▶ Your objective: Whenever an image turns up, omit it and return the remaining data exactly.
BEGIN
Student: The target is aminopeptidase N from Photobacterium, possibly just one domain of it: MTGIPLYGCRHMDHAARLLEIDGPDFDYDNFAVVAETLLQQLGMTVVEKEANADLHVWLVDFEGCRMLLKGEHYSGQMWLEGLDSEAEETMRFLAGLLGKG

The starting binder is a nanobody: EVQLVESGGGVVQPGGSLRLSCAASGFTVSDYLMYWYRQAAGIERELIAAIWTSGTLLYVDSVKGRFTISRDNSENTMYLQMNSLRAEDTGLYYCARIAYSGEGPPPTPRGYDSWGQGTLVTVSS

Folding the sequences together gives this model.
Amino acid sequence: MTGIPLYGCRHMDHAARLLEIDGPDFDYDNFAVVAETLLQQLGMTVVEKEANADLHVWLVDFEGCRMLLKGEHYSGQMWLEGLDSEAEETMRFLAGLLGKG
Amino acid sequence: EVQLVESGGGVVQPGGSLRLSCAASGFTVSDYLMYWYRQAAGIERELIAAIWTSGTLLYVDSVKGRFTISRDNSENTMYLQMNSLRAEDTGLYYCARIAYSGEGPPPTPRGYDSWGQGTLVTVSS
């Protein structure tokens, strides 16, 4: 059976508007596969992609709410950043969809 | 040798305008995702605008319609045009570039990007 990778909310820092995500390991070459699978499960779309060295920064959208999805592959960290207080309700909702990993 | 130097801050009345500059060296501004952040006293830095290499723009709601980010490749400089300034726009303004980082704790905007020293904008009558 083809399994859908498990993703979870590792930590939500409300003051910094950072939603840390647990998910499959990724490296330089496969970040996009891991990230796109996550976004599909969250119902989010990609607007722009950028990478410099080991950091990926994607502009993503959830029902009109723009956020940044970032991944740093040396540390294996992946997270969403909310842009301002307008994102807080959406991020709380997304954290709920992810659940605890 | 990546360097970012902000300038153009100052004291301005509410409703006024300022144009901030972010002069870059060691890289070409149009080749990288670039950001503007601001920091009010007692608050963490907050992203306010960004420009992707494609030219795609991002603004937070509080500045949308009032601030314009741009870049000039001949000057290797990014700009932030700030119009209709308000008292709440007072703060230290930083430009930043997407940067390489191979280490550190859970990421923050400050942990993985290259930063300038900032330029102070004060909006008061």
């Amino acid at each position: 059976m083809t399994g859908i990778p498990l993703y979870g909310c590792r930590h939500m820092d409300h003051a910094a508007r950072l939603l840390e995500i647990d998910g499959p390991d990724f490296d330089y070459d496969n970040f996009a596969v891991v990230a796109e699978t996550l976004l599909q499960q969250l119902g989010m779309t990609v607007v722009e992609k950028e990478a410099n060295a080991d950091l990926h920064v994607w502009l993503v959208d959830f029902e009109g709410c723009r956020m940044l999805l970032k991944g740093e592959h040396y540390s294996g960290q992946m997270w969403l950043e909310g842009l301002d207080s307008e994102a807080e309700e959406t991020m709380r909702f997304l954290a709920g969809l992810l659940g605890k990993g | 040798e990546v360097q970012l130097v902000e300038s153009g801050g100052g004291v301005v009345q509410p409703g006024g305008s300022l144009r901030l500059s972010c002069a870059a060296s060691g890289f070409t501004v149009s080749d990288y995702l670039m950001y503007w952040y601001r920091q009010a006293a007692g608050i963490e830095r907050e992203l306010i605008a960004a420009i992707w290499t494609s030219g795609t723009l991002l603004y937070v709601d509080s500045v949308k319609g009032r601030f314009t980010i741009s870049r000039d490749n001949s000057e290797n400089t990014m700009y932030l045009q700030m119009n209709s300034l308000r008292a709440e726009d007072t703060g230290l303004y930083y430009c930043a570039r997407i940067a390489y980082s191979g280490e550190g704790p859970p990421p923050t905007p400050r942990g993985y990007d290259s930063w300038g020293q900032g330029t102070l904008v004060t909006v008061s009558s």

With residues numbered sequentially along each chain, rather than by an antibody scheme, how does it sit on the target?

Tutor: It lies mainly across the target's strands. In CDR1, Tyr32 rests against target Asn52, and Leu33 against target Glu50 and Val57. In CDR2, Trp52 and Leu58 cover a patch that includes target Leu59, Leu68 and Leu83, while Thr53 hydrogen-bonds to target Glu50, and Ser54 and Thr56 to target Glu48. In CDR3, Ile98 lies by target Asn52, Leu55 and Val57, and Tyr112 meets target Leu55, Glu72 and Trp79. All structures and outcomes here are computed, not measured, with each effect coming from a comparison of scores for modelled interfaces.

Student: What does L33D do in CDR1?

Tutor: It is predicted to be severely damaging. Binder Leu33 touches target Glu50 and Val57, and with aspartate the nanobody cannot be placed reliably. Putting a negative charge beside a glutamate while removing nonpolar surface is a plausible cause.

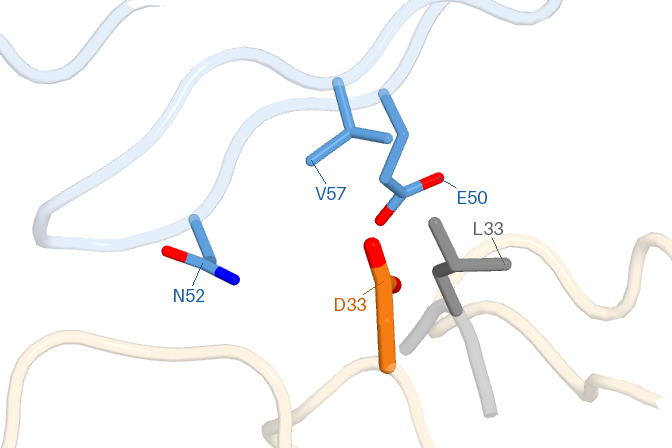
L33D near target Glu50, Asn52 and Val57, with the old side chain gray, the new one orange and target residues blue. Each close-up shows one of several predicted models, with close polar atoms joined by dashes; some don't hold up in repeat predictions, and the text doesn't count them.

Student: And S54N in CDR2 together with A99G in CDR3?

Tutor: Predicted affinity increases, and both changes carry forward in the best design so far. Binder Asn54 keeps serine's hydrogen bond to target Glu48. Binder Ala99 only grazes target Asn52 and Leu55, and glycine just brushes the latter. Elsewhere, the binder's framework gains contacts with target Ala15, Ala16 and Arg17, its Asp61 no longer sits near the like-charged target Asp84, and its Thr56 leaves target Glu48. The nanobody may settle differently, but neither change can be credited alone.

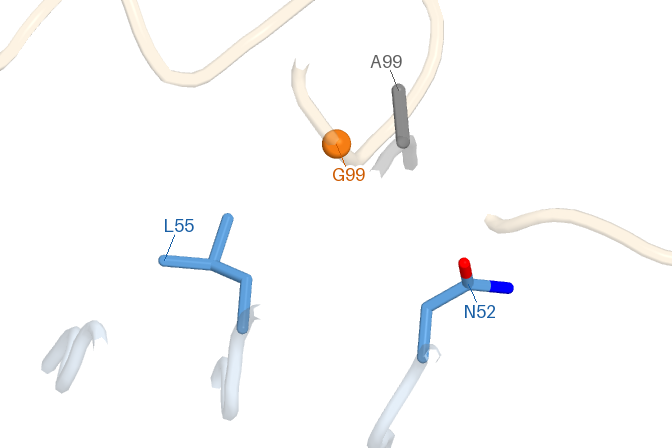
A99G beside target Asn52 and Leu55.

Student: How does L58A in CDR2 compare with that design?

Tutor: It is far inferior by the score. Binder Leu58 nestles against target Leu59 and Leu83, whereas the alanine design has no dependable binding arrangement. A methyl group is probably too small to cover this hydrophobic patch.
END
▶ Solution:
Student: The target is aminopeptidase N from Photobacterium, possibly just one domain of it: MTGIPLYGCRHMDHAARLLEIDGPDFDYDNFAVVAETLLQQLGMTVVEKEANADLHVWLVDFEGCRMLLKGEHYSGQMWLEGLDSEAEETMRFLAGLLGKG

The starting binder is a nanobody: EVQLVESGGGVVQPGGSLRLSCAASGFTVSDYLMYWYRQAAGIERELIAAIWTSGTLLYVDSVKGRFTISRDNSENTMYLQMNSLRAEDTGLYYCARIAYSGEGPPPTPRGYDSWGQGTLVTVSS

Folding the sequences together gives this model.
Amino acid sequence: MTGIPLYGCRHMDHAARLLEIDGPDFDYDNFAVVAETLLQQLGMTVVEKEANADLHVWLVDFEGCRMLLKGEHYSGQMWLEGLDSEAEETMRFLAGLLGKG
Amino acid sequence: EVQLVESGGGVVQPGGSLRLSCAASGFTVSDYLMYWYRQAAGIERELIAAIWTSGTLLYVDSVKGRFTISRDNSENTMYLQMNSLRAEDTGLYYCARIAYSGEGPPPTPRGYDSWGQGTLVTVSS
């Protein structure tokens, strides 16, 4: 059976508007596969992609709410950043969809 | 040798305008995702605008319609045009570039990007 990778909310820092995500390991070459699978499960779309060295920064959208999805592959960290207080309700909702990993 | 130097801050009345500059060296501004952040006293830095290499723009709601980010490749400089300034726009303004980082704790905007020293904008009558 083809399994859908498990993703979870590792930590939500409300003051910094950072939603840390647990998910499959990724490296330089496969970040996009891991990230796109996550976004599909969250119902989010990609607007722009950028990478410099080991950091990926994607502009993503959830029902009109723009956020940044970032991944740093040396540390294996992946997270969403909310842009301002307008994102807080959406991020709380997304954290709920992810659940605890 | 990546360097970012902000300038153009100052004291301005509410409703006024300022144009901030972010002069870059060691890289070409149009080749990288670039950001503007601001920091009010007692608050963490907050992203306010960004420009992707494609030219795609991002603004937070509080500045949308009032601030314009741009870049000039001949000057290797990014700009932030700030119009209709308000008292709440007072703060230290930083430009930043997407940067390489191979280490550190859970990421923050400050942990993985290259930063300038900032330029102070004060909006008061």
């Amino acid at each position: 059976m083809t399994g859908i990778p498990l993703y979870g909310c590792r930590h939500m820092d409300h003051a910094a508007r950072l939603l840390e995500i647990d998910g499959p390991d990724f490296d330089y070459d496969n970040f996009a596969v891991v990230a796109e699978t996550l976004l599909q499960q969250l119902g989010m779309t990609v607007v722009e992609k950028e990478a410099n060295a080991d950091l990926h920064v994607w502009l993503v959208d959830f029902e009109g709410c723009r956020m940044l999805l970032k991944g740093e592959h040396y540390s294996g960290q992946m997270w969403l950043e909310g842009l301002d207080s307008e994102a807080e309700e959406t991020m709380r909702f997304l954290a709920g969809l992810l659940g605890k990993g | 040798e990546v360097q970012l130097v902000e300038s153009g801050g100052g004291v301005v009345q509410p409703g006024g305008s300022l144009r901030l500059s972010c002069a870059a060296s060691g890289f070409t501004v149009s080749d990288y995702l670039m950001y503007w952040y601001r920091q009010a006293a007692g608050i963490e830095r907050e992203l306010i605008a960004a420009i992707w290499t494609s030219g795609t723009l991002l603004y937070v709601d509080s500045v949308k319609g009032r601030f314009t980010i741009s870049r000039d490749n001949s000057e290797n400089t990014m700009y932030l045009q700030m119009n209709s300034l308000r008292a709440e726009d007072t703060g230290l303004y930083y430009c930043a570039r997407i940067a390489y980082s191979g280490e550190g704790p859970p990421p923050t905007p400050r942990g993985y990007d290259s930063w300038g020293q900032g330029t102070l904008v004060t909006v008061s009558s």

With residues numbered sequentially along each chain, rather than by an antibody scheme, how does it sit on the target?

Tutor: It lies mainly across the target's strands. In CDR1, Tyr32 rests against target Asn52, and Leu33 against target Glu50 and Val57. In CDR2, Trp52 and Leu58 cover a patch that includes target Leu59, Leu68 and Leu83, while Thr53 hydrogen-bonds to target Glu50, and Ser54 and Thr56 to target Glu48. In CDR3, Ile98 lies by target Asn52, Leu55 and Val57, and Tyr112 meets target Leu55, Glu72 and Trp79. All structures and outcomes here are computed, not measured, with each effect coming from a comparison of scores for modelled interfaces.

Student: What does L33D do in CDR1?

Tutor: It is predicted to be severely damaging. Binder Leu33 touches target Glu50 and Val57, and with aspartate the nanobody cannot be placed reliably. Putting a negative charge beside a glutamate while removing nonpolar surface is a plausible cause.

L33D near target Glu50, Asn52 and Val57, with the old side chain gray, the new one orange and target residues blue. Each close-up shows one of several predicted models, with close polar atoms joined by dashes; some don't hold up in repeat predictions, and the text doesn't count them.

Student: And S54N in CDR2 together with A99G in CDR3?

Tutor: Predicted affinity increases, and both changes carry forward in the best design so far. Binder Asn54 keeps serine's hydrogen bond to target Glu48. Binder Ala99 only grazes target Asn52 and Leu55, and glycine just brushes the latter. Elsewhere, the binder's framework gains contacts with target Ala15, Ala16 and Arg17, its Asp61 no longer sits near the like-charged target Asp84, and its Thr56 leaves target Glu48. The nanobody may settle differently, but neither change can be credited alone.

A99G beside target Asn52 and Leu55.

Student: How does L58A in CDR2 compare with that design?

Tutor: It is far inferior by the score. Binder Leu58 nestles against target Leu59 and Leu83, whereas the alanine design has no dependable binding arrangement. A methyl group is probably too small to cover this hydrophobic patch.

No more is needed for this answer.